EXERCISE BRIEF: Count the lines below containing "among". Number only.

AVAILABLE DATA:

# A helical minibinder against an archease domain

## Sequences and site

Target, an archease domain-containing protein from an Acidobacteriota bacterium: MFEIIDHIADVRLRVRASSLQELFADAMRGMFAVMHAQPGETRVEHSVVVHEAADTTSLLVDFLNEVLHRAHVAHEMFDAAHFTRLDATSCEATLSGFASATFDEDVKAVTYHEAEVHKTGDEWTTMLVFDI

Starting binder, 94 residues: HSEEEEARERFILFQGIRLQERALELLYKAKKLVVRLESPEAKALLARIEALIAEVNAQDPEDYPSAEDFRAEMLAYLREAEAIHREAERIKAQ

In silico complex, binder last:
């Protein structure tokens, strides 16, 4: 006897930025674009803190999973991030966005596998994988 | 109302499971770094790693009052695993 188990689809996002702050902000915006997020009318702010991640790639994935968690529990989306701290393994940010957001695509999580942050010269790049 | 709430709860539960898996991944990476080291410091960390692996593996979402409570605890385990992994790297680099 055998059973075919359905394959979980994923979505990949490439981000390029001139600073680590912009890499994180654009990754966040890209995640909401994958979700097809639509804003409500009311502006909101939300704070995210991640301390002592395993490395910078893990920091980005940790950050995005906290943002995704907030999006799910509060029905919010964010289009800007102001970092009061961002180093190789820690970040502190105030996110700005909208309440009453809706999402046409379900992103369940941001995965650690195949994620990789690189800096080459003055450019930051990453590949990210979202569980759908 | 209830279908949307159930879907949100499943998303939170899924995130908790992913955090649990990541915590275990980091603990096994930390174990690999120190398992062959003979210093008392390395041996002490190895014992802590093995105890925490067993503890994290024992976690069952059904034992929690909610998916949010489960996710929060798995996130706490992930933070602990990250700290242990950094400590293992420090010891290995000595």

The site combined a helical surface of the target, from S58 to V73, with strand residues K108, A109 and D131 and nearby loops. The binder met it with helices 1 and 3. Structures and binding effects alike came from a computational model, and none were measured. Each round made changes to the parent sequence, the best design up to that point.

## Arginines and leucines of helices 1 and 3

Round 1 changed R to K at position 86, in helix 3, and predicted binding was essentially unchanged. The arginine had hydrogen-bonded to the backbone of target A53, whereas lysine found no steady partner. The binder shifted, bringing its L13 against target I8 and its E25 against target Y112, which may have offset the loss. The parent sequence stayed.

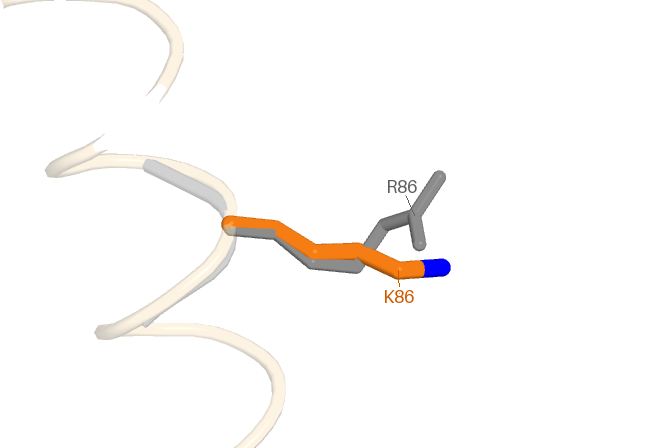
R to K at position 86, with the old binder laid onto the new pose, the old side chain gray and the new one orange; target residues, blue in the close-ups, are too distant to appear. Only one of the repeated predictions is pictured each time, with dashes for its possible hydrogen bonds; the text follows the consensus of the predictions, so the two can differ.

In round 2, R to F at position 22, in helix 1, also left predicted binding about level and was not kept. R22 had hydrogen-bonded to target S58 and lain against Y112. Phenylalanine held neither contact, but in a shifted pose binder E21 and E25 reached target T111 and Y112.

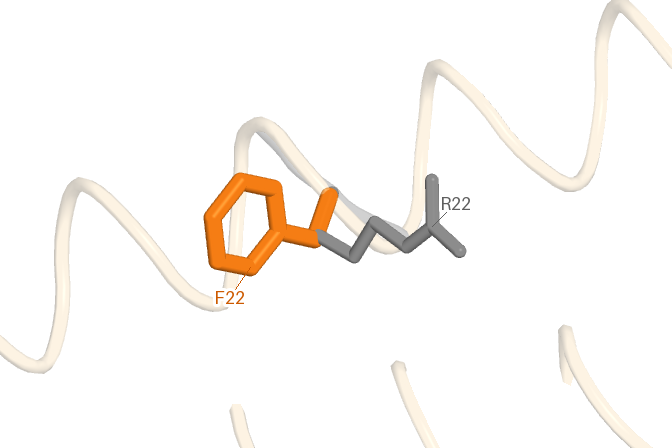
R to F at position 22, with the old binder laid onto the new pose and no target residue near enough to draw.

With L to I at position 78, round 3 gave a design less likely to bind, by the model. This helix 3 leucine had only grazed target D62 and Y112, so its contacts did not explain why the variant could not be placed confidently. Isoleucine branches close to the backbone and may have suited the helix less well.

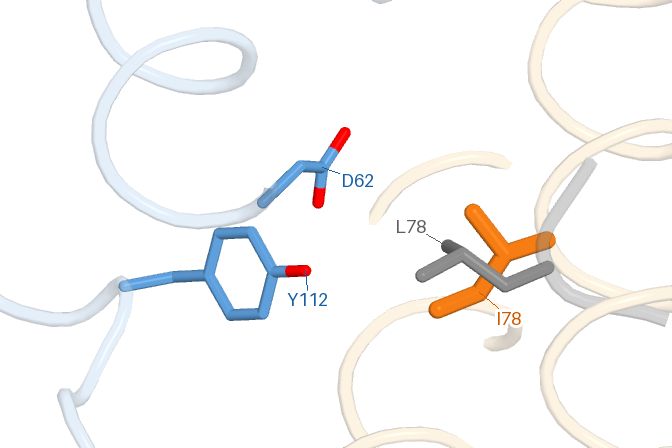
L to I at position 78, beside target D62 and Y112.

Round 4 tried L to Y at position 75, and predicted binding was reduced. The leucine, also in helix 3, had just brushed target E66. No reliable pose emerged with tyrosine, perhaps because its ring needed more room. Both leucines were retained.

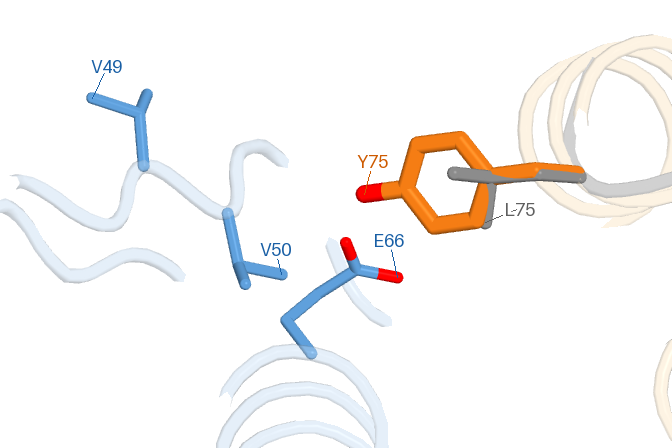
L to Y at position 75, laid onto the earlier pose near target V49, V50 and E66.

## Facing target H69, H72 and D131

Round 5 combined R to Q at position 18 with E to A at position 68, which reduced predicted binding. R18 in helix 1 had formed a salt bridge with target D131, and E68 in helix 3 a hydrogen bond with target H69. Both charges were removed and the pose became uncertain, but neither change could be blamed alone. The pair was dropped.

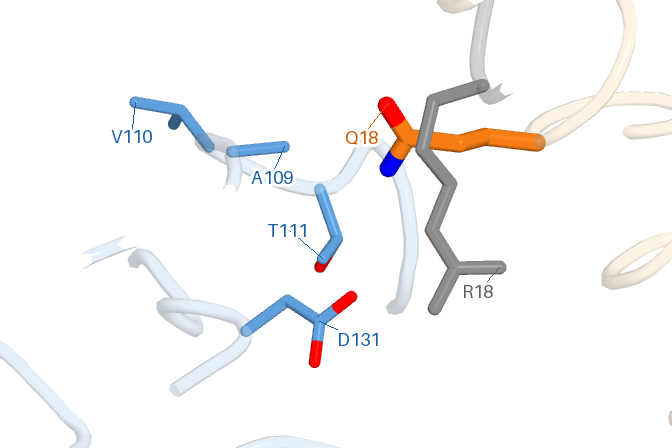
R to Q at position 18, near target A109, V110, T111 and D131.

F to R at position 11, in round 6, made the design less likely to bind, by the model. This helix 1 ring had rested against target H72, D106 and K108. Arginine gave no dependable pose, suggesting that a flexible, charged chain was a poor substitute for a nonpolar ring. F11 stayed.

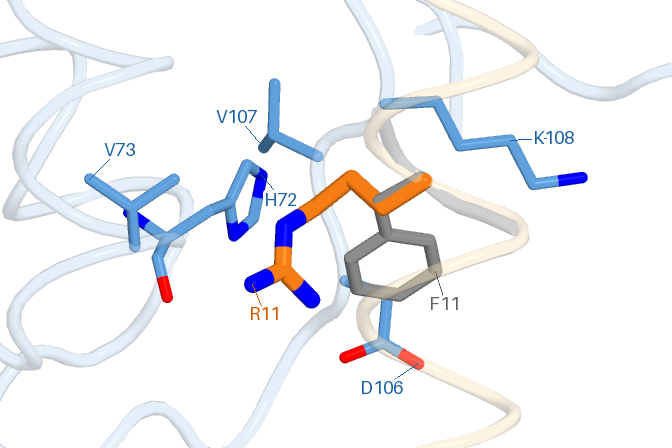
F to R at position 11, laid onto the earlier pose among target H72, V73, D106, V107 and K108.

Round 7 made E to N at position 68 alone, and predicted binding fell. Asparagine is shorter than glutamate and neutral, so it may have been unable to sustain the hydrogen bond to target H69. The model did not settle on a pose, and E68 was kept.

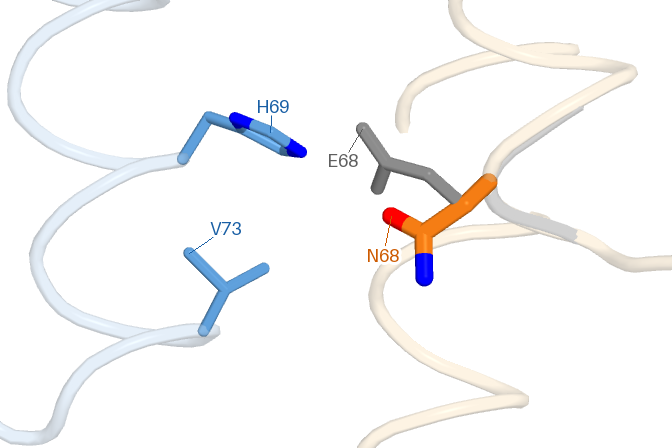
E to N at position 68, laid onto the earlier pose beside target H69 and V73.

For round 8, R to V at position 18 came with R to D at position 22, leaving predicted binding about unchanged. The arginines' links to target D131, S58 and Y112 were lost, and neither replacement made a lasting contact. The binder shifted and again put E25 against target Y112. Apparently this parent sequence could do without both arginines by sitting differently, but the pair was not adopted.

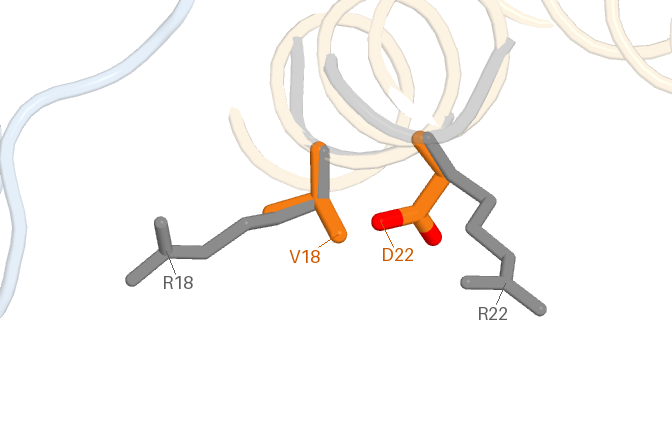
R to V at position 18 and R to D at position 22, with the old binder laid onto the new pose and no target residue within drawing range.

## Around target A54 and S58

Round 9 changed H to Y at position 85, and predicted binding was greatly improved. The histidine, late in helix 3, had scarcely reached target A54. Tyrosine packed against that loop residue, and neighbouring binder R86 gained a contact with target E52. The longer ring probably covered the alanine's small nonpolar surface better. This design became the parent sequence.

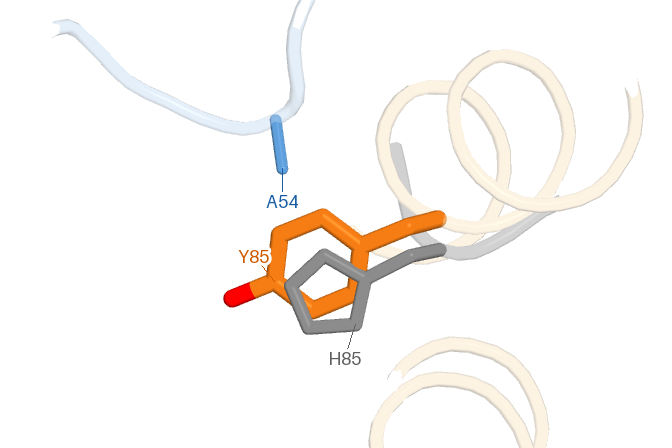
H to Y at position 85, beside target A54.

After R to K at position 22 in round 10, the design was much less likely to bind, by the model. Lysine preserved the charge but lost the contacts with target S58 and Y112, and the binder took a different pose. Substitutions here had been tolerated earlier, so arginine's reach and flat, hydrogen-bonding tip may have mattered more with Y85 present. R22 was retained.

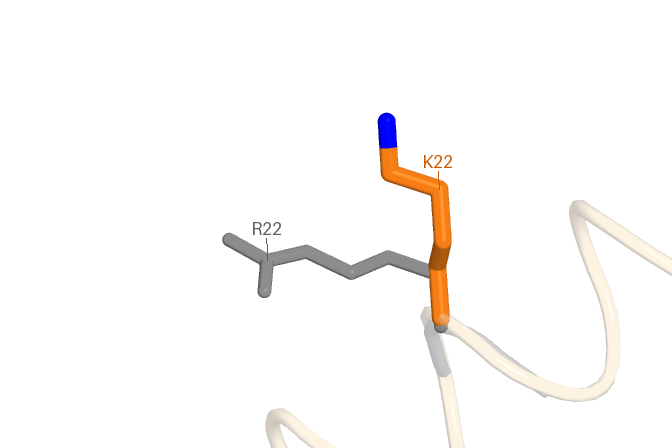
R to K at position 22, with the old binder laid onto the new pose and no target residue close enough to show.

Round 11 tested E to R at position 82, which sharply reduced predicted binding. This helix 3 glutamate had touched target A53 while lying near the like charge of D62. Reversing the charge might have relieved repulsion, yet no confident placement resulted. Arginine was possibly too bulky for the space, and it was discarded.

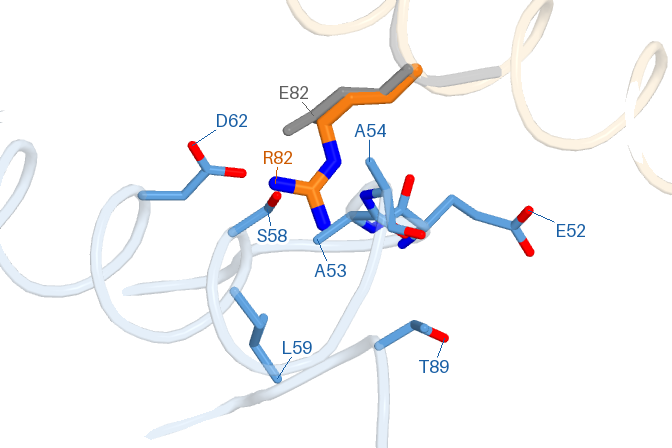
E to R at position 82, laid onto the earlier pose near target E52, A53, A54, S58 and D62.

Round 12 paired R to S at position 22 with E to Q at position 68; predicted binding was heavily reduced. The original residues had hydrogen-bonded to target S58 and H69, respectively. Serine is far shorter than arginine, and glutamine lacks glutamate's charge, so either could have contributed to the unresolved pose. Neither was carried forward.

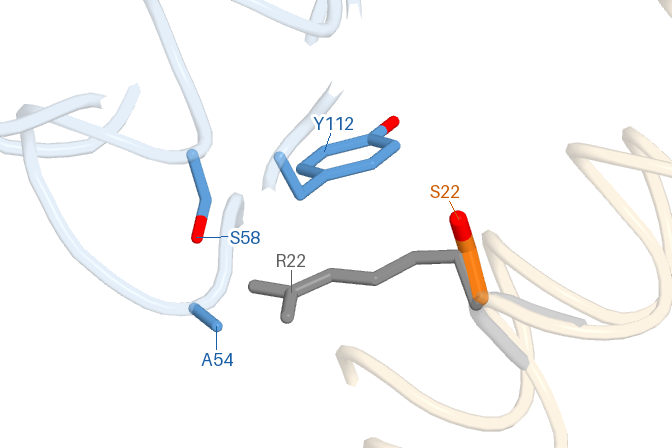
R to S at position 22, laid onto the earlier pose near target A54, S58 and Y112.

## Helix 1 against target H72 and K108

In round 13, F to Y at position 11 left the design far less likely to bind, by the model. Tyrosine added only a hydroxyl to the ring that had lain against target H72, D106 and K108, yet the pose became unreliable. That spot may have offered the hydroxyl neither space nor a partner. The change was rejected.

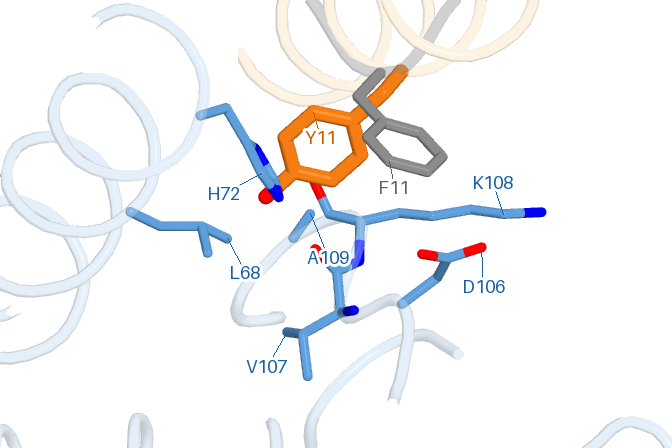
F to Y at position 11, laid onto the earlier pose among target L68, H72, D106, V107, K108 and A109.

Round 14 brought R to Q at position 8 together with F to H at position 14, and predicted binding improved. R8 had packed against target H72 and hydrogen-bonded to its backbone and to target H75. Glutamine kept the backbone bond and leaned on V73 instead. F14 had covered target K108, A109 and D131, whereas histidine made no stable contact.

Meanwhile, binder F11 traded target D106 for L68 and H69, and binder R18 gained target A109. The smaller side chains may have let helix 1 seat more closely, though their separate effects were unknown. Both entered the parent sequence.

SOLUTION BELOW: 2